1. Primary Prevention includes the following: ① Health education and nutritional guidance; ② Prenatal and perinatal care (high-risk pregnancy management, neonatal intensive care, discouraging alcohol and smoking during pregnancy, avoiding or discontinuing medications that adversely affect fetal development); ③ Immunization against pestilence diseases (viruses, bacteria, protozoa); ④ Genetic and metabolic screening and counseling (avoiding consanguineous marriages, identifying carriers); ⑤ Environmental protection (preventing physical and chemical pollution, poisoning, and noise damage); ⑥ Reducing head trauma and accidents, proper treatment of brain diseases, and controlling epileptic seizures; ⑦ Strengthening preschool education and early training; ⑧ Prohibiting neglect and abuse of children. The purpose of these measures is to prevent the occurrence of MR.

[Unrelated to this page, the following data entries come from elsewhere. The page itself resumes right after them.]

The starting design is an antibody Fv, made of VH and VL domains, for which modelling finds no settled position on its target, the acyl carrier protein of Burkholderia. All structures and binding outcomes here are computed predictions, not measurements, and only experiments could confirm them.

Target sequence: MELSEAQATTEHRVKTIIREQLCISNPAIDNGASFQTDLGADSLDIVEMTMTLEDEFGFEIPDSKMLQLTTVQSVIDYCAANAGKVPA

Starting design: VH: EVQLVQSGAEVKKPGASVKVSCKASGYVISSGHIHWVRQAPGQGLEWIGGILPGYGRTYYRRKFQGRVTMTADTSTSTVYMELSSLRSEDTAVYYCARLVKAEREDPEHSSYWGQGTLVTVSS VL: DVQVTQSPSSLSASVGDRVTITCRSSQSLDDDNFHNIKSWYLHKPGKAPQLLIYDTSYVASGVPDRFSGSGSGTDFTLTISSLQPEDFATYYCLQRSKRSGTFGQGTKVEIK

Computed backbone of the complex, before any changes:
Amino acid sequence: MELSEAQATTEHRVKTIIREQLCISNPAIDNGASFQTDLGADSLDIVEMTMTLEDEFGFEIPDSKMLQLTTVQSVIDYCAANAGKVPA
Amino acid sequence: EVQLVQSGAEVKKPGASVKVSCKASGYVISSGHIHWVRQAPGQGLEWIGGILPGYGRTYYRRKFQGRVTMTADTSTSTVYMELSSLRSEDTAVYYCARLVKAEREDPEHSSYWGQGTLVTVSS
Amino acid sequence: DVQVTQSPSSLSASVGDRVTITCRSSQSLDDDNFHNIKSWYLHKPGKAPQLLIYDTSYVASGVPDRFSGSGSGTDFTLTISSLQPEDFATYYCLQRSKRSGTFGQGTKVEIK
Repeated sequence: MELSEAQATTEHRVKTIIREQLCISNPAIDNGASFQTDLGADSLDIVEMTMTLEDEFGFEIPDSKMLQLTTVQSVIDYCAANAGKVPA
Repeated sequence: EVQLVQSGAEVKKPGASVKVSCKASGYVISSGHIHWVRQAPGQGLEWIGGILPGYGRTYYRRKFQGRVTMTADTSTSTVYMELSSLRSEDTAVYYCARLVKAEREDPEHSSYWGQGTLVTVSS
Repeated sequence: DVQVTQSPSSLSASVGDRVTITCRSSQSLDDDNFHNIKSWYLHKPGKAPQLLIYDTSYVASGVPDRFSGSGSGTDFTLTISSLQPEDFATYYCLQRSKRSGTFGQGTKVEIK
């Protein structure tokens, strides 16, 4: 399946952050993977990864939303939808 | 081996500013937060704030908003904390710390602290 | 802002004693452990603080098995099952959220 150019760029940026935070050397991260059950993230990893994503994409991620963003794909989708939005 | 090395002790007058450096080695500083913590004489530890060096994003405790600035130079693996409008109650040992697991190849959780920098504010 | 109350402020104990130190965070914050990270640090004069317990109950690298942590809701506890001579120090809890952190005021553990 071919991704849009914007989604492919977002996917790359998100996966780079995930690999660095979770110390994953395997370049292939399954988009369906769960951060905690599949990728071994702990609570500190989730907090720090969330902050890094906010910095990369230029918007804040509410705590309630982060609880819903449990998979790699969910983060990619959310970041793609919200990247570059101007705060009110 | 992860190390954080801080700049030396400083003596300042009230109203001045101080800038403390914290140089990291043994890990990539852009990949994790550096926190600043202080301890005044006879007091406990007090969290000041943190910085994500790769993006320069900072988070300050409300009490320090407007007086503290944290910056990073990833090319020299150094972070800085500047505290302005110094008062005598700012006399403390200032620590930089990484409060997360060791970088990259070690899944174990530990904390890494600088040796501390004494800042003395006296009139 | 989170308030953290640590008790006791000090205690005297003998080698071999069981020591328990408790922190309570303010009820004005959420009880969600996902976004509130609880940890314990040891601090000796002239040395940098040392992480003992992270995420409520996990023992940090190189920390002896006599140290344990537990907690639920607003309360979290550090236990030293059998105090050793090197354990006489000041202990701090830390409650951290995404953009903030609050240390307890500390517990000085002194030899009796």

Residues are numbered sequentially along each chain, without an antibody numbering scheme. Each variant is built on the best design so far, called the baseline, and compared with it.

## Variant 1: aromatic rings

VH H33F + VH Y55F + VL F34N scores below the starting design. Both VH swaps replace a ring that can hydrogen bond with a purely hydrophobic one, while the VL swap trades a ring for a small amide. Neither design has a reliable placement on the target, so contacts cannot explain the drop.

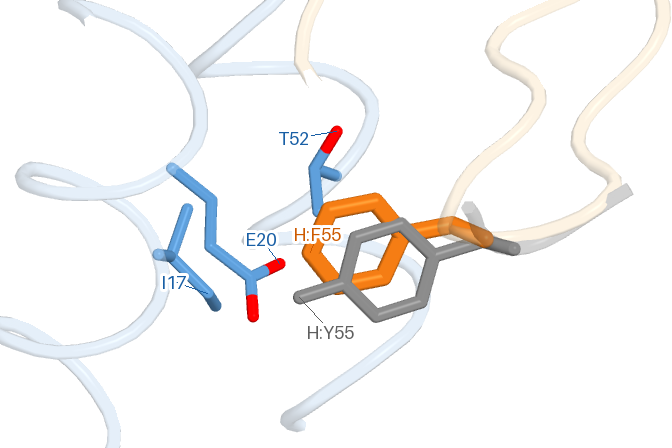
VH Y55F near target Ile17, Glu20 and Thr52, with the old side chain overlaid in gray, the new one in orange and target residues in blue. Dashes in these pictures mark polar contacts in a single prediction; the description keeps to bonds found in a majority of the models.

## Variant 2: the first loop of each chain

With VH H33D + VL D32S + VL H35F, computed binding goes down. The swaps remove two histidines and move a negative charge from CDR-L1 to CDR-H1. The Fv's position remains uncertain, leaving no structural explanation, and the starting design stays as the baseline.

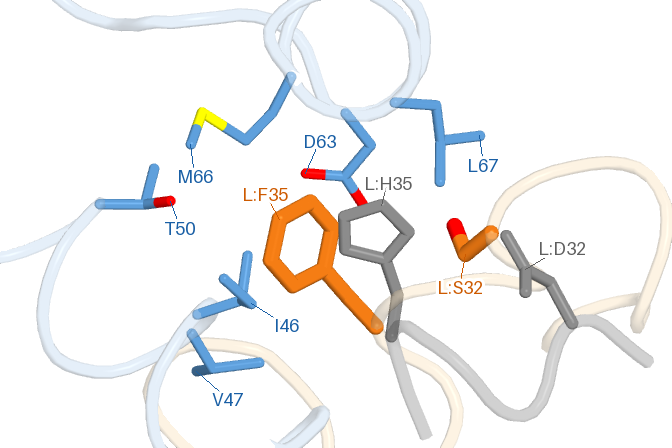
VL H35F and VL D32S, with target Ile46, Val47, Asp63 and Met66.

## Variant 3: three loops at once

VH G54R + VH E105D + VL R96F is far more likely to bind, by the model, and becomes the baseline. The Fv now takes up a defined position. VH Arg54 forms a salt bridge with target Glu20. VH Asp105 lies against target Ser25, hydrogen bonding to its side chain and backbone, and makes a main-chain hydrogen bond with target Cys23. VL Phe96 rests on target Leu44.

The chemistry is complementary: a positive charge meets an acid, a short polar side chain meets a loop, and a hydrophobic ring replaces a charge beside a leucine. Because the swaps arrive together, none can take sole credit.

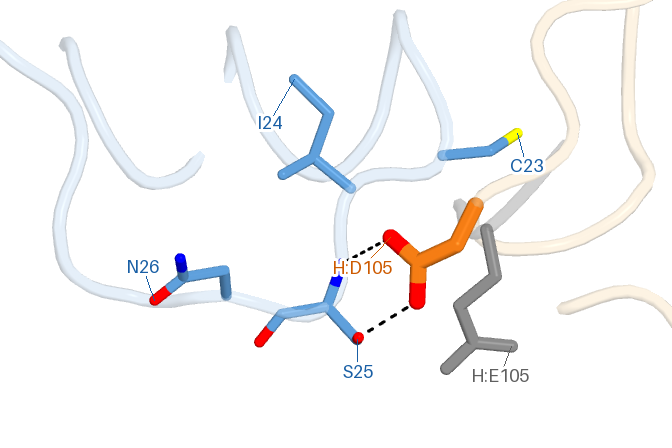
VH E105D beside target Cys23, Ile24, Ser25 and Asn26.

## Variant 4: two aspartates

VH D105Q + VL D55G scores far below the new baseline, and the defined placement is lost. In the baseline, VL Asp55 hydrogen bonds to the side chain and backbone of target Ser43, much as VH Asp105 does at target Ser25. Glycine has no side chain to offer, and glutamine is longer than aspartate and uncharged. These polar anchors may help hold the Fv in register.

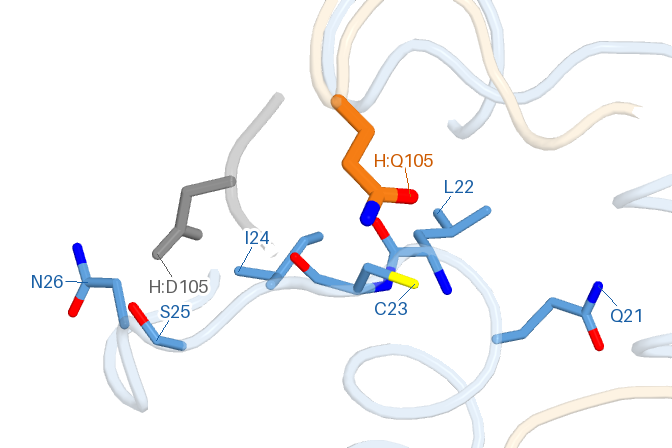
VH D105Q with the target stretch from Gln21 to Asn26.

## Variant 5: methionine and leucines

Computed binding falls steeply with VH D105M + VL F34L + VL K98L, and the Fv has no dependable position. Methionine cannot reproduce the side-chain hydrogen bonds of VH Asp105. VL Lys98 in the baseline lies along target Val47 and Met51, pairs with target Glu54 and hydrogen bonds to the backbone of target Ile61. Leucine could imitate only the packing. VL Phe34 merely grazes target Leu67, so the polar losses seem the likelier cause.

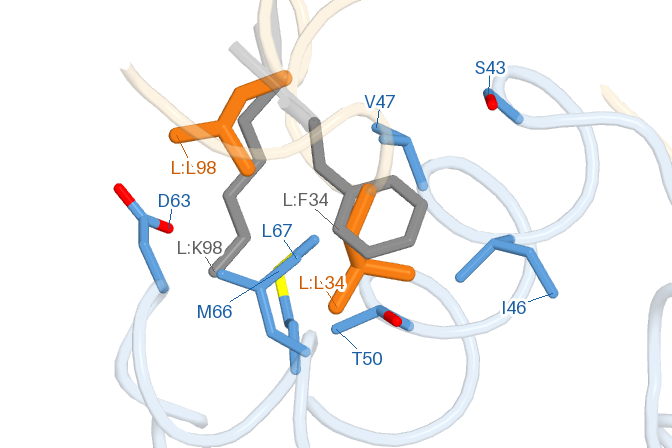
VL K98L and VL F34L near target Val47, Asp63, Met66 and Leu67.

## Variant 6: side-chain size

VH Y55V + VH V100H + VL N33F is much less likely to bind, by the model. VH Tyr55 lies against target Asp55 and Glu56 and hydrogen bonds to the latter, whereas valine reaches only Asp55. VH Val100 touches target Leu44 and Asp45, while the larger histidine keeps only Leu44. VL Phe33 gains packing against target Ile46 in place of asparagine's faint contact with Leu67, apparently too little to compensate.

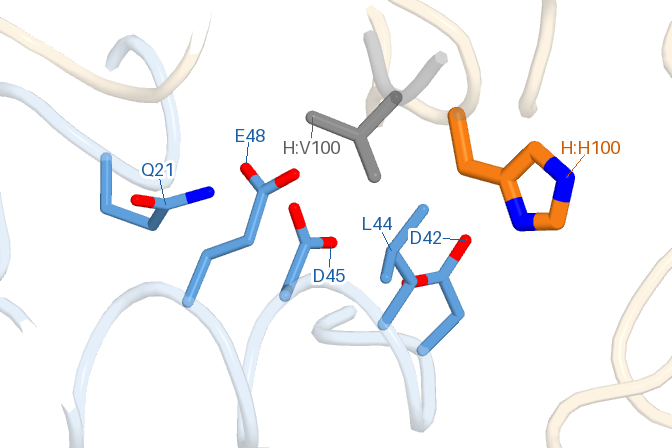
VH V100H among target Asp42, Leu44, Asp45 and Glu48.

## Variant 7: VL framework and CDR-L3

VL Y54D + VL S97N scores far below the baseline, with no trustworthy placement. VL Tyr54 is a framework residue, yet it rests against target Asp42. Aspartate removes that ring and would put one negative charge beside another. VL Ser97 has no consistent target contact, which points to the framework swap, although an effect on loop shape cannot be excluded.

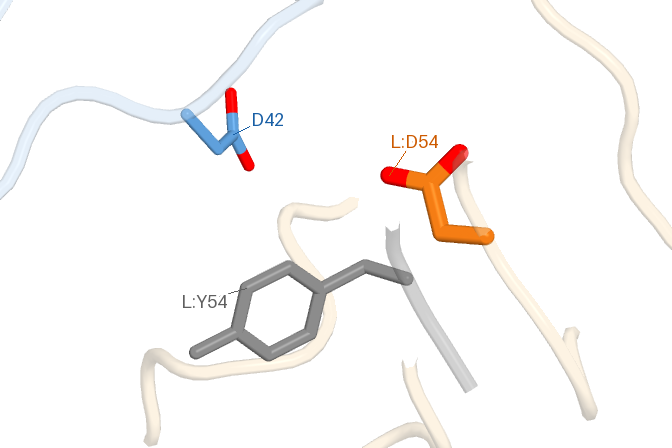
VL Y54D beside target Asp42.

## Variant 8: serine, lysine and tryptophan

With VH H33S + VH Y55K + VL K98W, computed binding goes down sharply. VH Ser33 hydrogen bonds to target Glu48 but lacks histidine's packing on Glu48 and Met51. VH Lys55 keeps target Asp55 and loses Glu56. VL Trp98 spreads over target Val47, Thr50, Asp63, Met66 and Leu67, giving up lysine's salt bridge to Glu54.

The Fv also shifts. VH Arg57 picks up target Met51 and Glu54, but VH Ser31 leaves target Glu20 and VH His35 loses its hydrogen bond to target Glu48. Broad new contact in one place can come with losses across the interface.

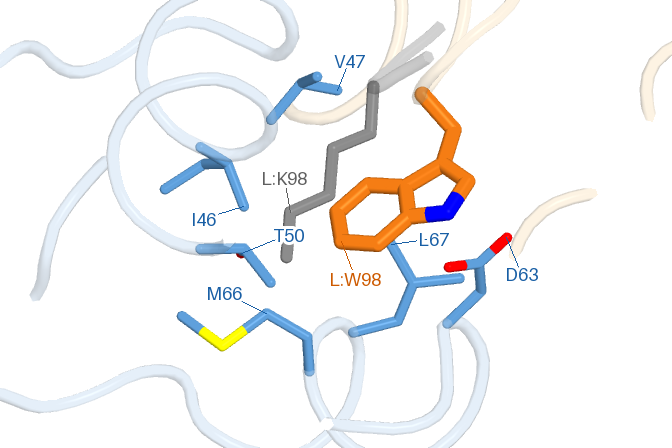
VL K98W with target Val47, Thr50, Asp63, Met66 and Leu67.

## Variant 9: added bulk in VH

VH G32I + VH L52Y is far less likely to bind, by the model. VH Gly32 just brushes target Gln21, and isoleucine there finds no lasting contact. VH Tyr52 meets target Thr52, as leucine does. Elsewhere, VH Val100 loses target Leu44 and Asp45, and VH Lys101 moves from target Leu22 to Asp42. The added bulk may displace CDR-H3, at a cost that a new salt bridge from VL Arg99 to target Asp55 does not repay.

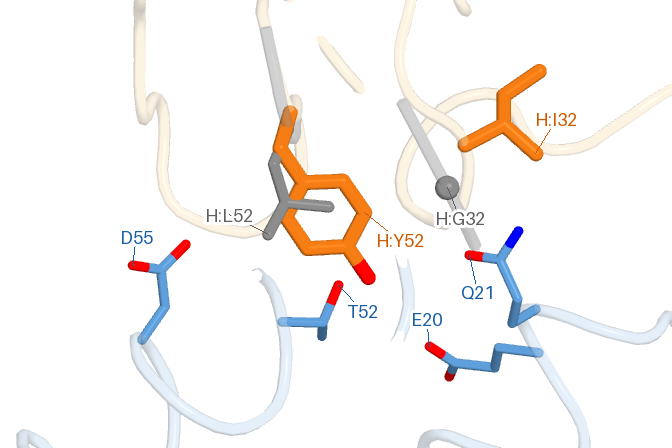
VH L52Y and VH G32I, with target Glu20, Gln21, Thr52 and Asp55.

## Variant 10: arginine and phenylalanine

2. Secondary Prevention measures include: ① Follow-up of high-risk newborns, early detection and treatment of diseases, with special attention to the positive effects of early nutrition (protein and trace elements such as iron and zinc) and appropriate environmental stimulation on intellectual development; ② Regular health check-ups for preschool children (physical, nutritional, mental and psychological development, vision and hearing); ③ Screening for neonatal metabolic disorders (e.g., hypothyroidism, phenylketonuria); ④ Prenatal diagnosis and amniocentesis (for chromosomal disorders, neural tube defects, metabolic diseases). Secondary prevention focuses on early diagnosis and specialized intervention.

3. Tertiary Prevention requires comprehensive collaboration among society, schools, and families. Early detection of MR, early intervention and stimulation; providing effective assistance to families, maintaining family structure integrity, and improving the functioning of children with MR.

The fundamental approach to prevention lies in continuously deepening research into the etiology of MR disease. Only by targeting the disease causes can prevention become more effective.